Immigration is not the solution. Identifying what policies make your nation an ecological sink where humans go to die childless is the solution. Immigration is a temporary solution that has negative consequences vs just having a birthrate above replacement and it only works as long as some place has a very high birthrate. Which is increasingly untrue as more countries catch the low birth rate disease pioneered in the first world.
I agree that immigration is a quick fix for a low fertility rate. But the people worrying about fertility rates fear cultural displacement by immigrants. They want less immigration, not more, and instead see a return to family values as the answer to the fertility rate problem.
Anyway, the problem is not the current decline in population, it is a fertility rate that remains far below a replacement rate. That means there is no bottom to the population decline. The immigration solution would need to be applied again and again.

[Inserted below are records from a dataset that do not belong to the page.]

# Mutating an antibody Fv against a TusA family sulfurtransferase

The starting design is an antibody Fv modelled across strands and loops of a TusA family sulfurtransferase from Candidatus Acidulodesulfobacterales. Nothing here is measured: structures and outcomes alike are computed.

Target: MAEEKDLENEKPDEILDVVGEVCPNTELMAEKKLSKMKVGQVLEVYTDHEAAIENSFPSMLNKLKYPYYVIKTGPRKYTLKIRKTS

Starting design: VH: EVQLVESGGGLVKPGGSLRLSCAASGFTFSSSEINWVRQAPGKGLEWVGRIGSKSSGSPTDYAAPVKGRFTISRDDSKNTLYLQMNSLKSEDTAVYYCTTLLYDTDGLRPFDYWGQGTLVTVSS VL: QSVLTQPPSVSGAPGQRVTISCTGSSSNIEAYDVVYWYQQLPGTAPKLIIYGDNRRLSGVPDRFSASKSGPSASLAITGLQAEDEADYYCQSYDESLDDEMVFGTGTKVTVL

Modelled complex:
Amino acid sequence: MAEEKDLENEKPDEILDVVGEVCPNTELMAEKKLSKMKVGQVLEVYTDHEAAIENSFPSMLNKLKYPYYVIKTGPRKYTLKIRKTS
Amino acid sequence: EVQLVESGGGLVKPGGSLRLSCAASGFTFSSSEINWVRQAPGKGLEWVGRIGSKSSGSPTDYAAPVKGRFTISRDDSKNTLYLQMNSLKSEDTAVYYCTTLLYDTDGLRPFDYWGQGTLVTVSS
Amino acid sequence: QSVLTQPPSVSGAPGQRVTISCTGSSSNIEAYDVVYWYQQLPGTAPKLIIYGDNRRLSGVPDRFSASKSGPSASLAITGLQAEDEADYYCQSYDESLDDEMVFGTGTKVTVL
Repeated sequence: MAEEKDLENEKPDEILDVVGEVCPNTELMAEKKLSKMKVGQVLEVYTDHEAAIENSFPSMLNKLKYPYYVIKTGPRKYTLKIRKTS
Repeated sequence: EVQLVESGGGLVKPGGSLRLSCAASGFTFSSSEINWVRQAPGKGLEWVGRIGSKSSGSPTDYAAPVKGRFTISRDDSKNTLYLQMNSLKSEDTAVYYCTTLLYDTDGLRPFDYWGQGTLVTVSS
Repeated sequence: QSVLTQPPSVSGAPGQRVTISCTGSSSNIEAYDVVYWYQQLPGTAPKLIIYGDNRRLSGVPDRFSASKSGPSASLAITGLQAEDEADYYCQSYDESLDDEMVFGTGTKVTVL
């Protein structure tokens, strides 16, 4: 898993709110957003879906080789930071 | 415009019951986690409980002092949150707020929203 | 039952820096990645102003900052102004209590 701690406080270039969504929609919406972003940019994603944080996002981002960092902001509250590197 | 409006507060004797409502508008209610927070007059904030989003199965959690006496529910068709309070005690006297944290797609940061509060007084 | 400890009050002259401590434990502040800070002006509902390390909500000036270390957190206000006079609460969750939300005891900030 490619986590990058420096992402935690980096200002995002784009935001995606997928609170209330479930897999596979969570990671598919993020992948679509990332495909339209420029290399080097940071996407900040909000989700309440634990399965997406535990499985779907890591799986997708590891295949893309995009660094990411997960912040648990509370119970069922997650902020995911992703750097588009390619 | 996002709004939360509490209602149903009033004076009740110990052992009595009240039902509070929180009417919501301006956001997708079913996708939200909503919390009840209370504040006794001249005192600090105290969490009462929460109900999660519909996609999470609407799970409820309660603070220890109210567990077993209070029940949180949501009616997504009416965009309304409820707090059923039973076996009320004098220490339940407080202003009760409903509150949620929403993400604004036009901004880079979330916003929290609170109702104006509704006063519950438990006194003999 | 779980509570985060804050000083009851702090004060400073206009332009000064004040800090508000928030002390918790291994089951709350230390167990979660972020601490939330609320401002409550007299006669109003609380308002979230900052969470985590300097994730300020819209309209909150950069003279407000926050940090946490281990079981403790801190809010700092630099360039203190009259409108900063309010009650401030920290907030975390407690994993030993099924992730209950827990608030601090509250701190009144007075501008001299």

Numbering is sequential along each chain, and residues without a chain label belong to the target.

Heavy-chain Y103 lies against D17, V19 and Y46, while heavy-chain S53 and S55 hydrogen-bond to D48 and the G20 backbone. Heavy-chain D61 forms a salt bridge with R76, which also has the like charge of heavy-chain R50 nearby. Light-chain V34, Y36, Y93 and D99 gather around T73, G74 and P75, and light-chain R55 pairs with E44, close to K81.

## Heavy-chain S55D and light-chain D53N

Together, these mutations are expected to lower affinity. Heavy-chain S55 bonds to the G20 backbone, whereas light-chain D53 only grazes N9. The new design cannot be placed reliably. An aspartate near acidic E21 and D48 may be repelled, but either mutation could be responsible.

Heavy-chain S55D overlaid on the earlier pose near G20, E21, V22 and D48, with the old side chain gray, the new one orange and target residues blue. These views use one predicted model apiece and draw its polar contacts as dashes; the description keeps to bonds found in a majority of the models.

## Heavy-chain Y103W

> having children is essential to maintain the social welfare state
That's not actually true though - immigration happily supports the required population growth. When the whole world stops reproducing we may need a plan B, but that's not a problem right now.
That is clear, but people's perception of a problem does not influence its actual seriousness.
The person I replied to seemed to imply that low fertility is a problem worth solving, but not with migration, which is why I was asking about other solutions. But if you think that it is not a problem I'm also curious to know your reasons.